Dataset records:
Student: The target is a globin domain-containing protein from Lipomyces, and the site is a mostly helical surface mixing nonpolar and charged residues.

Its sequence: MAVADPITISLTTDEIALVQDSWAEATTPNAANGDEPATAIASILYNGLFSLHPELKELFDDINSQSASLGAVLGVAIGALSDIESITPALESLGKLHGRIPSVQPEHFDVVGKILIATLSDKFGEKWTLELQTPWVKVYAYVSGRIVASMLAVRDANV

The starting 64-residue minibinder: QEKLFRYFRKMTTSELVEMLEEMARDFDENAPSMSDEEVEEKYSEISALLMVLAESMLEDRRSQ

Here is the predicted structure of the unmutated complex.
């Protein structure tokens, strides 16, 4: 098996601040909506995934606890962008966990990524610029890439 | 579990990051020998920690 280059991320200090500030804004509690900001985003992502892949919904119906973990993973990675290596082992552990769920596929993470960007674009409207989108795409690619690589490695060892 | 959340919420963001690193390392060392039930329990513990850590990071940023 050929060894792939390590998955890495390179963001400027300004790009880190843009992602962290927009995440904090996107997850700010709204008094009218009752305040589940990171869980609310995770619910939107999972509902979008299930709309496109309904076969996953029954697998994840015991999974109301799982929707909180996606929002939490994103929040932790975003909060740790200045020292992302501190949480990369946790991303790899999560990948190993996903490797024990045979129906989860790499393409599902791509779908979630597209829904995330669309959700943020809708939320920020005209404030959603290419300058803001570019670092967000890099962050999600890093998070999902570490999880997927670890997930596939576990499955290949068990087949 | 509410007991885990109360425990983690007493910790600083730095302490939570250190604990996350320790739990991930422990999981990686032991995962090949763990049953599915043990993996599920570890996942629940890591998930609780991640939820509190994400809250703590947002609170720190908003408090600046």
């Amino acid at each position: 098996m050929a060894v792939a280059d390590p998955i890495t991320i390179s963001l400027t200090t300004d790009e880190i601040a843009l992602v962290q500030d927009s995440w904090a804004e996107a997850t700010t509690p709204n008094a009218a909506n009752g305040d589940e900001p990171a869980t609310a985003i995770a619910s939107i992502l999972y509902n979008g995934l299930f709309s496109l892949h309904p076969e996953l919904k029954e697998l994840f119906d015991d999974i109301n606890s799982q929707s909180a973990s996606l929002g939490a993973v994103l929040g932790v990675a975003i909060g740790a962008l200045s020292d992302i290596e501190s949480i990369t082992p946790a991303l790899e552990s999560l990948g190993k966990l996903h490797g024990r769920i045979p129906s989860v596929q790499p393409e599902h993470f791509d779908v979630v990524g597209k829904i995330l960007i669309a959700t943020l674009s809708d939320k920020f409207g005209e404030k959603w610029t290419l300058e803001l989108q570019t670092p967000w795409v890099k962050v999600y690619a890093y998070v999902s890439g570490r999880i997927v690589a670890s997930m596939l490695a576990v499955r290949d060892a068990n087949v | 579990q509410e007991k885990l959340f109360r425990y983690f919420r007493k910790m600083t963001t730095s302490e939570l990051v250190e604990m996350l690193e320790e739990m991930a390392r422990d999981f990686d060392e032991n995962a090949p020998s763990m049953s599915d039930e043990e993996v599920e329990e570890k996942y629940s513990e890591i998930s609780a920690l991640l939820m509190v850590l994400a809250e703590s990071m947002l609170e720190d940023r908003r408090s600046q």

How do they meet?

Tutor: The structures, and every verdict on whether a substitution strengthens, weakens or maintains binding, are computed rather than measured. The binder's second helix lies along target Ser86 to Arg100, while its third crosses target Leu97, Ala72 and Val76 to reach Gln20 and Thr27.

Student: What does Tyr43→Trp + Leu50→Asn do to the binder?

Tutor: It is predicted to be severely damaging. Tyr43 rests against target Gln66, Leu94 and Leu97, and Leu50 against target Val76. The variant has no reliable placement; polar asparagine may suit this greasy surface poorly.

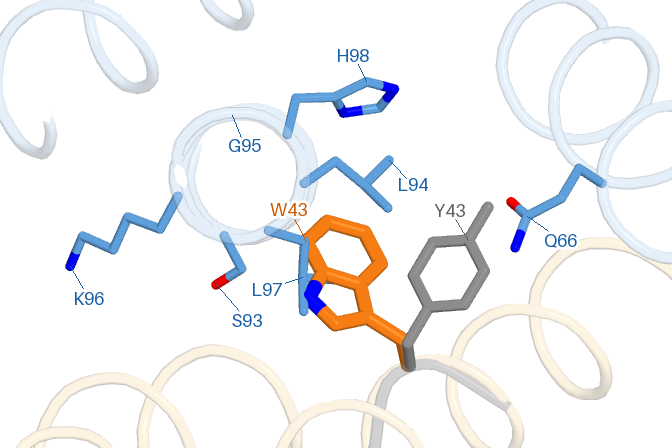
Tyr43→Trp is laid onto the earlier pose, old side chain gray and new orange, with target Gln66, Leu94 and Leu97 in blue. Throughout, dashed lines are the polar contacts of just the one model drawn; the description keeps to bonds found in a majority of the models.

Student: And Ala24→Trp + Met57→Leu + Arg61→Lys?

* * *

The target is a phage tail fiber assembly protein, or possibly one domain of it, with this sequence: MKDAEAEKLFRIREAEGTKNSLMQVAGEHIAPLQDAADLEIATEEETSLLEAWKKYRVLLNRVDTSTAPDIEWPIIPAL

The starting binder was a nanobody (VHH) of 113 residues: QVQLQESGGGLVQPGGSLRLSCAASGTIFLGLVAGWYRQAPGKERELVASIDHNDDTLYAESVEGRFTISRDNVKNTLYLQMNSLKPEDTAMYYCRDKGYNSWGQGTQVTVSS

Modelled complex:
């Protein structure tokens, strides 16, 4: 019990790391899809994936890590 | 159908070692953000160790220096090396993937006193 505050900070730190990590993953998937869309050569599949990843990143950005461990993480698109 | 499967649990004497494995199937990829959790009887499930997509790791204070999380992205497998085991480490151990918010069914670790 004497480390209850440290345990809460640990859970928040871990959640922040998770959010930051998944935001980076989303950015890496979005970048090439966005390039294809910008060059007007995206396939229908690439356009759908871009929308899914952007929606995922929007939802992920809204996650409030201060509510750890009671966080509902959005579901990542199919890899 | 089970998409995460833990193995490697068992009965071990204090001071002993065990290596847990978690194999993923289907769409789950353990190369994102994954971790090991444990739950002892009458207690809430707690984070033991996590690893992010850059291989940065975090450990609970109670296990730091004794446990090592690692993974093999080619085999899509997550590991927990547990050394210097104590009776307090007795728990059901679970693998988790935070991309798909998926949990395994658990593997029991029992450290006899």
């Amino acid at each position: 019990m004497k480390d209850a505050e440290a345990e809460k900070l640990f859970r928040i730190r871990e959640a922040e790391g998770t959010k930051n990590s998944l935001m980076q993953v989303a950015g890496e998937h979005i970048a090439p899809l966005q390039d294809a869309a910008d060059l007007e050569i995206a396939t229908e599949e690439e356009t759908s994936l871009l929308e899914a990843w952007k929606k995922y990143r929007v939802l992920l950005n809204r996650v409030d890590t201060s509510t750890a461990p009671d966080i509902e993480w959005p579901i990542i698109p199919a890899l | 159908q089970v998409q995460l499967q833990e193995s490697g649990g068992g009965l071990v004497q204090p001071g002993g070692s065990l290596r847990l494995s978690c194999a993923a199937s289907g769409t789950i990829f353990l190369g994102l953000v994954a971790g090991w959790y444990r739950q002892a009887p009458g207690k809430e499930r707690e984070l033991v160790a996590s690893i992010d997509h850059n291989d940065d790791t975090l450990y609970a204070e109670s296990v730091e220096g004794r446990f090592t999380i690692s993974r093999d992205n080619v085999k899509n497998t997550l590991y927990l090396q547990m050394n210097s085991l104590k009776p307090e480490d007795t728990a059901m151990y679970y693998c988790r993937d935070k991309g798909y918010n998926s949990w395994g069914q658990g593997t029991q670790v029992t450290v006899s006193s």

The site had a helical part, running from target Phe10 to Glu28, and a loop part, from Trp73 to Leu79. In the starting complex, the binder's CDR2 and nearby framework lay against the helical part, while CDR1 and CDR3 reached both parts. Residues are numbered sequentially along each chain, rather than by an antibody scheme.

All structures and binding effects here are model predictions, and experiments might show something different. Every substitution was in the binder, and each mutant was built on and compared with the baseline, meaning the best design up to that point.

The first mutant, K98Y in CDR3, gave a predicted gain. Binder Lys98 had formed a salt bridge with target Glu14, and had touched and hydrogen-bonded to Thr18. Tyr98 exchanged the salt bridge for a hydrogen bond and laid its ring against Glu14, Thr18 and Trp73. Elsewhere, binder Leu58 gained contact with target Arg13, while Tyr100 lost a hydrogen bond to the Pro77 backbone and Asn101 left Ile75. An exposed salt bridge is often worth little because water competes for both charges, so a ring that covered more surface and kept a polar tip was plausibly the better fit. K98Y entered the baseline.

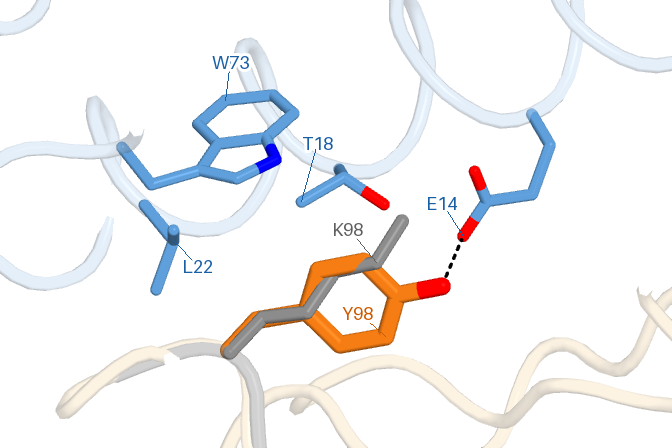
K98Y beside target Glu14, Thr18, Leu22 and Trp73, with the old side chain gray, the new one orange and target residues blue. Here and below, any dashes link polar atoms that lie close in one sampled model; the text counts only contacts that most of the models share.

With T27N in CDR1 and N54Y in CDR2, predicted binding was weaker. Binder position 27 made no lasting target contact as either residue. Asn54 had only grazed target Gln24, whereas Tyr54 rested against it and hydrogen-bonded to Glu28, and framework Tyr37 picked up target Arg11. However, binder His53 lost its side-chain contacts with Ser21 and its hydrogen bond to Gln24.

AIM OF THE TASK: Which lines above run from the one containing "The starting 64-residue" down to the one containing "Here is the"? Repeat exactly those, both ends included, and nothing else.

OUTPUT BELOW:
The starting 64-residue minibinder: QEKLFRYFRKMTTSELVEMLEEMARDFDENAPSMSDEEVEEKYSEISALLMVLAESMLEDRRSQ

Here is the predicted structure of the unmutated complex.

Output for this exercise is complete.